According to police, two young people are now facing charges in connection with a stabbing that occurred in Scarborough Town Centre on Tuesday night.
It happened around 6:30 p.m., during a fight between two groups of people inside the mall.
Police initially stated that three people had been stabbed, but in a news release issued on Wednesday, they clarified that only two people had been stabbed – a 19-year-old man and a 20-year-old man.
According to reports, both were taken to the hospital in critical condition.
According to police, the two suspects fled the mall after the stabbing but were apprehended a short time later.
A 14-year-old boy is now charged with three offences, including assault with a weapon. The other suspect is a 16-year-old boy. Police say that he is charged with six offences, including assault with a weapon and use of an imitation firearm in the commission of an offence.
The stabbing was just the latest violent incident involving young people in the GTA this week.

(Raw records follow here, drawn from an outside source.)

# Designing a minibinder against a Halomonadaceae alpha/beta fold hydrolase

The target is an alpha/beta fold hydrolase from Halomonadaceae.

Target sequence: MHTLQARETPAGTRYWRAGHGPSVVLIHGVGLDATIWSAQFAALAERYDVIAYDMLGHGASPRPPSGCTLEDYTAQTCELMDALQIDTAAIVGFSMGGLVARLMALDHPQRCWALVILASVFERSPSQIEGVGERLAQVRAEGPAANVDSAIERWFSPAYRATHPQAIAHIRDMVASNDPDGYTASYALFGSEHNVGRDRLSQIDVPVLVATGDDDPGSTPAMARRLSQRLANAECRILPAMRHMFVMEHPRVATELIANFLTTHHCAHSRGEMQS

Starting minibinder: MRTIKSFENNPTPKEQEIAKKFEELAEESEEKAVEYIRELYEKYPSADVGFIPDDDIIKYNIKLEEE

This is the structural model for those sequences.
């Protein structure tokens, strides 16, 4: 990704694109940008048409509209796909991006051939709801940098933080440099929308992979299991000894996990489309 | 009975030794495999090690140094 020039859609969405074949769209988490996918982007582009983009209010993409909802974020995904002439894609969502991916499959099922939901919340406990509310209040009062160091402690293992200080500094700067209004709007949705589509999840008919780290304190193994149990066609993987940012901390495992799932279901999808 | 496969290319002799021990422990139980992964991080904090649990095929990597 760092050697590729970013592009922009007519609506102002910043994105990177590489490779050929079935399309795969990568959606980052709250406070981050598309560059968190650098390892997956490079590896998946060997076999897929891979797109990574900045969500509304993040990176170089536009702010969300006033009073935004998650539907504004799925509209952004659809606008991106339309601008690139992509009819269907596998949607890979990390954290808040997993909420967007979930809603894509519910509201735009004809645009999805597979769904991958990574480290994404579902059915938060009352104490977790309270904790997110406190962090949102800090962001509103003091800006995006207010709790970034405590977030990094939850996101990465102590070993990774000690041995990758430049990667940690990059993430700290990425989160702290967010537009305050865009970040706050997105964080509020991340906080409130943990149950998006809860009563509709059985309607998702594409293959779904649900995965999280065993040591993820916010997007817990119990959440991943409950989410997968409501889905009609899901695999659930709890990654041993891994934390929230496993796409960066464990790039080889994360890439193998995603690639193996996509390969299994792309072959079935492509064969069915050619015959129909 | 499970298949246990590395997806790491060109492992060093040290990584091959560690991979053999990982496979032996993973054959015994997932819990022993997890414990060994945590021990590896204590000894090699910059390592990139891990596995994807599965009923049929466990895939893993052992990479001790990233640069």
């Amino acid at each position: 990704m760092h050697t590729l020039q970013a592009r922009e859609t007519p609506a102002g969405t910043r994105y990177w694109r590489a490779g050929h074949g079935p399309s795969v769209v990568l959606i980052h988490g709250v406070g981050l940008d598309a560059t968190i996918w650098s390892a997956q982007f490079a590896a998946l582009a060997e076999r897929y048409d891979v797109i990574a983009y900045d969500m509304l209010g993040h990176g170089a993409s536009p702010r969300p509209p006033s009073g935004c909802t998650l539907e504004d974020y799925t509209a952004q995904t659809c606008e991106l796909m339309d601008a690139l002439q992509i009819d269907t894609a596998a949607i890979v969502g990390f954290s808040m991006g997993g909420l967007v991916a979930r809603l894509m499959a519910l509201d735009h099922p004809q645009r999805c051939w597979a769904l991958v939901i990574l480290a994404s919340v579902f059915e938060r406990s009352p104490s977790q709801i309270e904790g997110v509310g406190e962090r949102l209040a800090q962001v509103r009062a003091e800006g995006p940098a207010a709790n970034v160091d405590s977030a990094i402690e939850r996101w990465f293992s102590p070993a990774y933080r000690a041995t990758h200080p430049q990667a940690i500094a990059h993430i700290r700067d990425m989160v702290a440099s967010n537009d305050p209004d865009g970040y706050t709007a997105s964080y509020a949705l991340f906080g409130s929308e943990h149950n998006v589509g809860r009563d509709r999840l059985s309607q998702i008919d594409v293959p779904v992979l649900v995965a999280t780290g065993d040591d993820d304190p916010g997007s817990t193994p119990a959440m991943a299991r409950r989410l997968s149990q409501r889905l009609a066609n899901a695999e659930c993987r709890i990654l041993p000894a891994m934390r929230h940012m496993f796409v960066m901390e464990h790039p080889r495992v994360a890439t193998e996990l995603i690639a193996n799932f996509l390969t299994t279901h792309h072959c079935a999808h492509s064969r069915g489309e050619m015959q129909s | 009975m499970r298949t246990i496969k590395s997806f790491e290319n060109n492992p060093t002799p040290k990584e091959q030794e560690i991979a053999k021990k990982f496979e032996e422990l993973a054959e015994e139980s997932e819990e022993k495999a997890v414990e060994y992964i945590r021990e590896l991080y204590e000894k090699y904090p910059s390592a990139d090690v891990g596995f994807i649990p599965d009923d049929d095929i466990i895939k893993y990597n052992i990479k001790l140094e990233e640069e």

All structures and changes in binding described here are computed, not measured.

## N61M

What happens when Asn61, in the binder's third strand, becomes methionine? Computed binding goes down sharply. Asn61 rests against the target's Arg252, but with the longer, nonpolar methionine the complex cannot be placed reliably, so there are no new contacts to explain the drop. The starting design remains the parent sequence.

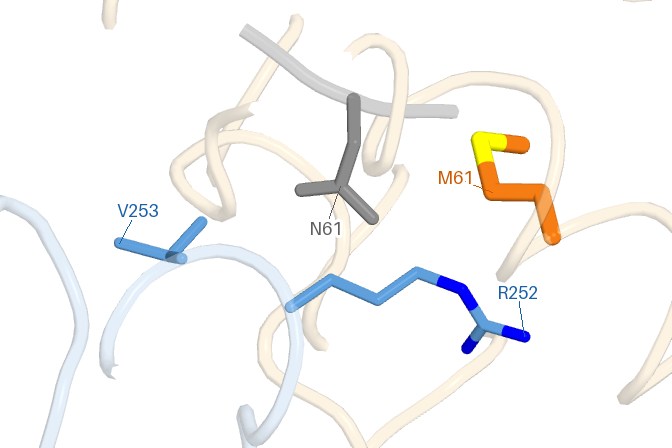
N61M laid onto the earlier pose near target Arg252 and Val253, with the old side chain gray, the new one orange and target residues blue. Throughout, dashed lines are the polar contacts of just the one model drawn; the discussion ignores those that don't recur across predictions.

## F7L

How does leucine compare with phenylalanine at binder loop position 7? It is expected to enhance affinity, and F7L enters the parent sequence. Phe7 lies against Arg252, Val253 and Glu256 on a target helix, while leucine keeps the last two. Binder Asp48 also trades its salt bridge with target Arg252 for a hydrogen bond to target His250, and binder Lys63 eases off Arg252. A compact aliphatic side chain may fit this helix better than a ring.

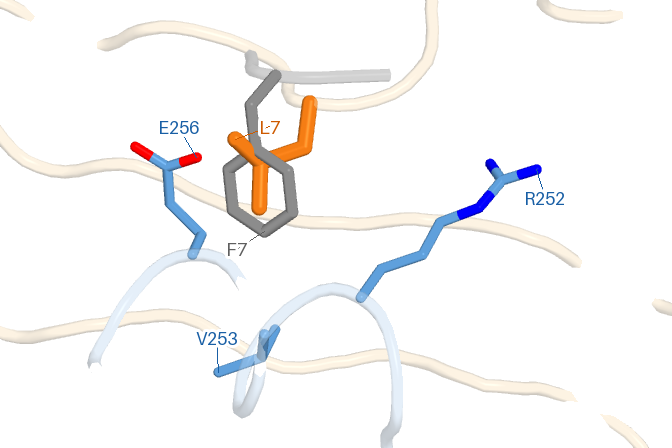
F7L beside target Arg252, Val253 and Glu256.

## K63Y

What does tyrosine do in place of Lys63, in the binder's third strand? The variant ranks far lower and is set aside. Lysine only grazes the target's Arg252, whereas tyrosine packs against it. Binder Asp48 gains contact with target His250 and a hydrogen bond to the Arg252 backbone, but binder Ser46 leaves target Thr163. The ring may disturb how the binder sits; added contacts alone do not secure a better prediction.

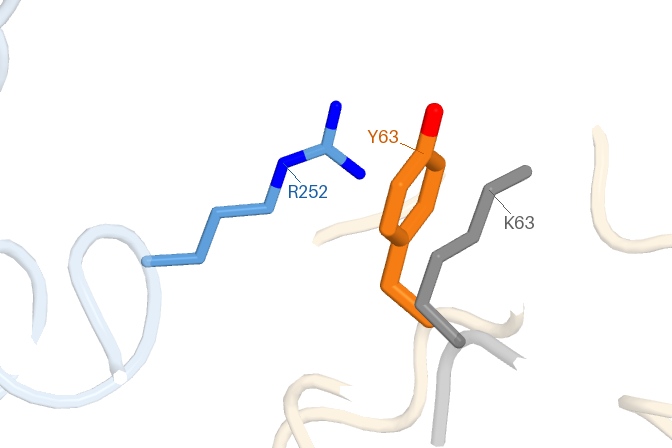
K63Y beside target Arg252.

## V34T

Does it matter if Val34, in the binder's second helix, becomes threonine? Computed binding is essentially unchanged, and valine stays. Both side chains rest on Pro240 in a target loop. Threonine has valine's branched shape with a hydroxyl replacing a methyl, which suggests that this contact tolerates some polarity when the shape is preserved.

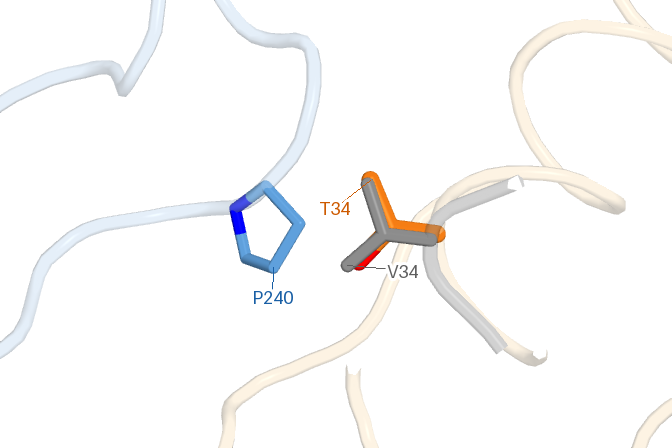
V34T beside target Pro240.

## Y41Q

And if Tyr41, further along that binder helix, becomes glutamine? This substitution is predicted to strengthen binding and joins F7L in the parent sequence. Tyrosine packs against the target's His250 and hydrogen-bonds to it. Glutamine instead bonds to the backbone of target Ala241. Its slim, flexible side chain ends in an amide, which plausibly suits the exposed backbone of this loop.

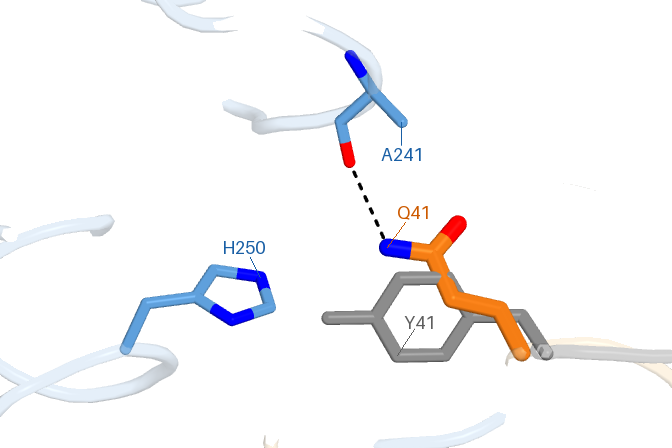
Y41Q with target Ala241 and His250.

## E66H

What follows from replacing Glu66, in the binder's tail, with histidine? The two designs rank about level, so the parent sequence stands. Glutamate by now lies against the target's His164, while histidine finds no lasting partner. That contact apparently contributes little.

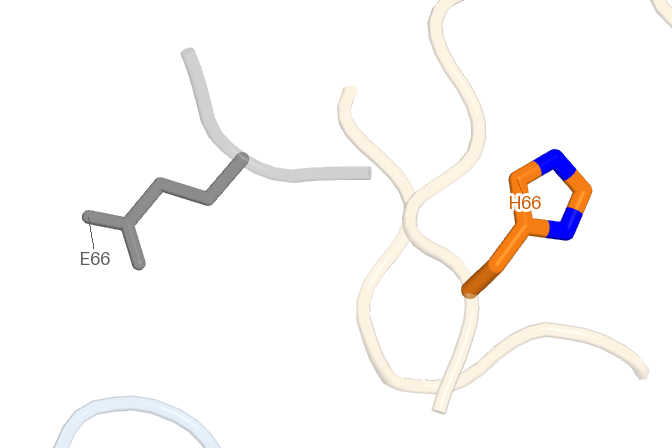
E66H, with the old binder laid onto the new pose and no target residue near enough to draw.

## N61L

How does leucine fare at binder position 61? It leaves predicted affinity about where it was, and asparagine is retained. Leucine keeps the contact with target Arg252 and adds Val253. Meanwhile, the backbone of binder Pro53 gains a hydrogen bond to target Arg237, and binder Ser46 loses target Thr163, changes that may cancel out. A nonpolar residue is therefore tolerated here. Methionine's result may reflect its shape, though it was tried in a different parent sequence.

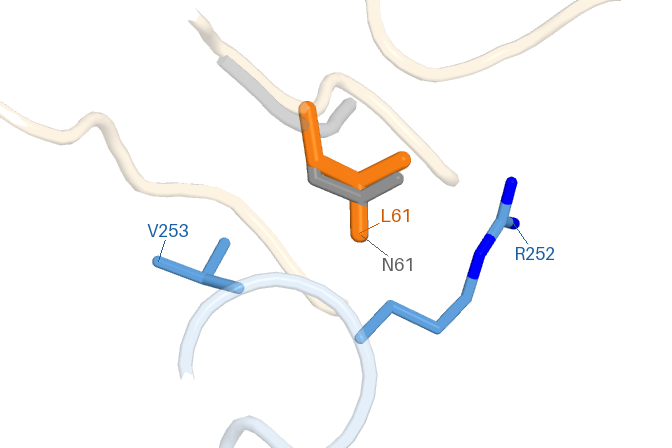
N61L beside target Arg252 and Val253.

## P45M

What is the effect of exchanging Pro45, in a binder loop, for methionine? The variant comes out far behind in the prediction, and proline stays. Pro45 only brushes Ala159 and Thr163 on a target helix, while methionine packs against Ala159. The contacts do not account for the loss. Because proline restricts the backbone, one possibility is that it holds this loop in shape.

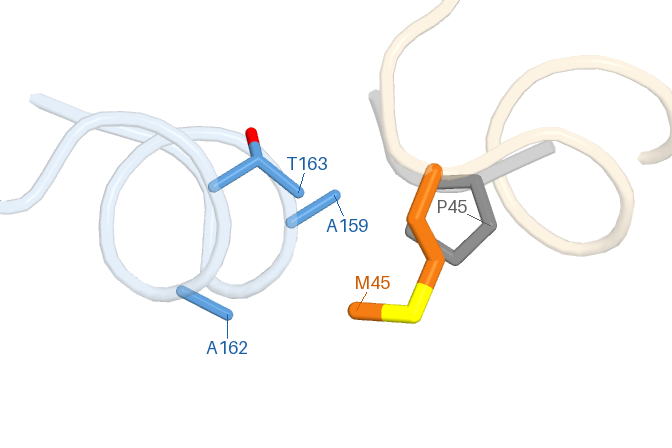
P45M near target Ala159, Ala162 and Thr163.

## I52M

There was also another stabbing on the grounds of a Mississauga secondary school on Tuesday afternoon, which injured two people. A 15-year-old male has been arrested in connection with that incident.
Meanwhile, on Monday afternoon a student was also stabbed outside Birchmount Collegiate Institute in Scarborough. Police continue to look for three suspects in that incident, which occurred just after the afternoon bell.
Asked about the spate of incidents during a news conference on Wednesday, Mayor John Tory said they are “deeply troubling.”
“The trend line, I don’t think it is an epidemic, but I also don’t think it’s encouraging to see the number of these kinds of incidents that are randomly happening in places like schoolyards and shopping malls,” he said. “There were days gone by where yes you’d have the odd exchange go on in the schoolyard between students but now it seems that it is not entirely unusual for a knife to be pulled as part of those exchanges.”
Tory told reporters that he has spoken with Police Chief James Ramer about the number of violent incidents involving young people in the past and has been assured that they are, on the whole, “random” incidents that are not connected to one another.
But he said that the violence does speak to a broader problem and underscores the need for investments aimed at addressing the root causes of youth violence.
“Even when they’re random, separate incidents it is indicative of a problem that exists with that particular age group and you’d have to ask yourself the question of what would cause somebody in that age group to be carrying a knife to begin with or an edged weapon,” he said. “I just think that moreso than saying ‘well, we need more police to be around school yards or we need tougher laws on the possession of a knife’ what we’ve got to get at is how do we invest in kids and families generally, including through the health system and mental health system to try to stop this kind of behavior from happening again.”